Emile Zola ve Jean Paul Sartre ile özdeşleşen bir Fransa ile Bernard Henri Levy ile özdeşleşen Fransa arasında hakikaten bir fark mıdır? Zola ve Sartre Yahudi sorununa ilgi duymuştu. Hatta Sartre Siyonist İsrail’i desteklemişti. Fakat yine de Fransa’nın güçlü entelektüellerinin böyle bir değişimden hoşnut olmadıklarını düşünüyorum. Örneğin Fransa denilince akla gelen isimlerden biri Roger Garaudy’dir. Garaudy’nin Bernard Henri Levy gibilerin saldırısına uğradığı biliniyor. Peki, Garaudy Filistin meselesinde sadece Müslüman olduğu için mi Fransa’dan ayrışmıştı? Zannetmiyorum. Fransızların, Anglosaksonların açtığı yolda fırsatçılık yapmalarıyla Fransa’nın Bernard Henri Levy ile özdeşleşmesi arasında doğrudan bir ilişki vardı. Bunun sonucunda Türkiye’de de büyük felsefecilerin Fransız liderlerin yürüyüşüyle ilgili yorumları ilgi uyandırmamaya başladı. Belki onlar kendi dünyalarında bu yorumları sürdürüyordur fakat kamusal alanda Fransa’yı temsil etmek farklı alanlarda ünlenmiş kişilere kaldı.
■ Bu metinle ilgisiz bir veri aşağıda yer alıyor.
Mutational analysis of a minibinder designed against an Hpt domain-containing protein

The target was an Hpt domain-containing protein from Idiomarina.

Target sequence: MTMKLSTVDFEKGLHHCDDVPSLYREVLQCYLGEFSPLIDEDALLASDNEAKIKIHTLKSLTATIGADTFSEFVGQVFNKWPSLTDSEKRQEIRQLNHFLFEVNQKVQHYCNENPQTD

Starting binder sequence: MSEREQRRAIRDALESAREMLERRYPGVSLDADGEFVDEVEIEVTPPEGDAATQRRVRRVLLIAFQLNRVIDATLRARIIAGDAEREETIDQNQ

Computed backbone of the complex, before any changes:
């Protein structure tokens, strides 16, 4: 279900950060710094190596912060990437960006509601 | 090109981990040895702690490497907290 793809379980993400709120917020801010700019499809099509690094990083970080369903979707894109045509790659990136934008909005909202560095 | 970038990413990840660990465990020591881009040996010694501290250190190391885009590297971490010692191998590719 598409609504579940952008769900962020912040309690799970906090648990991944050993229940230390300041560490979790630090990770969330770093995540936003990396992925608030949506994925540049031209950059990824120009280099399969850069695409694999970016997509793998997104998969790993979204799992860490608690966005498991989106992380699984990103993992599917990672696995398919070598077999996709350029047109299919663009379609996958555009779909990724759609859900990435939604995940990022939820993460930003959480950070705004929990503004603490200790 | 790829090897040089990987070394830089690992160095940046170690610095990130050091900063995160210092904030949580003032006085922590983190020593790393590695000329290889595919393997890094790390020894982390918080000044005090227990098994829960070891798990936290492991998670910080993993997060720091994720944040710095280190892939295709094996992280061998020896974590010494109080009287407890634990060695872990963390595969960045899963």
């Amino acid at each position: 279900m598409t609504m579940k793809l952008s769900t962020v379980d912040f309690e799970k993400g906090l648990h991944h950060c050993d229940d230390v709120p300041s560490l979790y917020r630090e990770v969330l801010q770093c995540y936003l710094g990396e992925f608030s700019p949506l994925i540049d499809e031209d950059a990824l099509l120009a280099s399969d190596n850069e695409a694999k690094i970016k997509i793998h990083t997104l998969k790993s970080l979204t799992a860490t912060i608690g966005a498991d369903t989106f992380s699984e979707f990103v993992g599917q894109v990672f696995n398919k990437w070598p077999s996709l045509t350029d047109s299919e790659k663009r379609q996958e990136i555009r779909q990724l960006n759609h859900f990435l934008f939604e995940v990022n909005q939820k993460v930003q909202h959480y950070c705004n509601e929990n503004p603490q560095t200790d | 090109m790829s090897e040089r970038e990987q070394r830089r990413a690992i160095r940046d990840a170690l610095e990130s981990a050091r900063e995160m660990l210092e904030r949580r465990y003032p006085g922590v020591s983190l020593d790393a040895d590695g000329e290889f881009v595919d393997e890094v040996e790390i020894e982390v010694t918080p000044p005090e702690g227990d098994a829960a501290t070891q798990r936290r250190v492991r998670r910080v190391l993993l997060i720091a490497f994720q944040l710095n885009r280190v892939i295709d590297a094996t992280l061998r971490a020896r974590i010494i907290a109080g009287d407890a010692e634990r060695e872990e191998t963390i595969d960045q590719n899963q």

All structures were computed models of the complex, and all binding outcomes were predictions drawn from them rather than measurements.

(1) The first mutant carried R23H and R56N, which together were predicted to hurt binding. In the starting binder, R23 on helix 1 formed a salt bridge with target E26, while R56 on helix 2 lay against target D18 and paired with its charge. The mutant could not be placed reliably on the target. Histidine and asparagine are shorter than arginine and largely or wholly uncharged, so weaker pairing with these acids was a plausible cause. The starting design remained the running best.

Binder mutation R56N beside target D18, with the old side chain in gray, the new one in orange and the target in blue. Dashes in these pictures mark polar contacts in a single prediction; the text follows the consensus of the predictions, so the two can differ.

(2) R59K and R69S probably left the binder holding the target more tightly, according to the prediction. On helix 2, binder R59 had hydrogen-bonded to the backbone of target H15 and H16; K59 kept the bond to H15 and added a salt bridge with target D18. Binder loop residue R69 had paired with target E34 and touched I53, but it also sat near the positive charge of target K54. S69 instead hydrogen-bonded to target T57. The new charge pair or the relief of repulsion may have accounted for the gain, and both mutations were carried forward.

Dışişleri Bakanımız Sayın Hakan Fidan’ın konuşmasında geçen diğer ifadeler de oldukça önemliydi. Sayın Fidan bu konuşmada “Amerika’nın arkasına saklanarak söz söyleyen ülkeleri dikkate almıyoruz” diyerek Fransa’ya fırsatçılığın sınırlarını göstermiş oldu. Bu ifade elbette kamu vicdanına yansıdığı gibi biraz tahfif edici bir anlama gelebilir. Nitekim Sayın Bakan konuşmanın devamında Fransa ABD’nin arkasına saklanmadan iş görmek istiyorsa bunu “görelim” dedi. Bu ifadeden Fransa’nın böyle bir adım atmaya gücünün yetmeyeceği sonucunu rahatlıkla çıkarabiliriz. Aynı ifadeden Türkiye’nin çok sert bir karşılık vereceği ve Fransa’nın bu cevaptan çok etkileneceği anlamı da çıkar. Fakat bu ifade asıl olarak Fransa’nın kendi başına hareket etme kabiliyetine sahip olmadığı anlamına gelir. Muhtemelen Garaudy bu düşüşü görmüştü.

Sayın Bakan’ın konuşmasının daha derin bir tahlili ise bizi Batı’nın

Batı, Avrupa’nın Avrupa olmadığı sonuca götürür.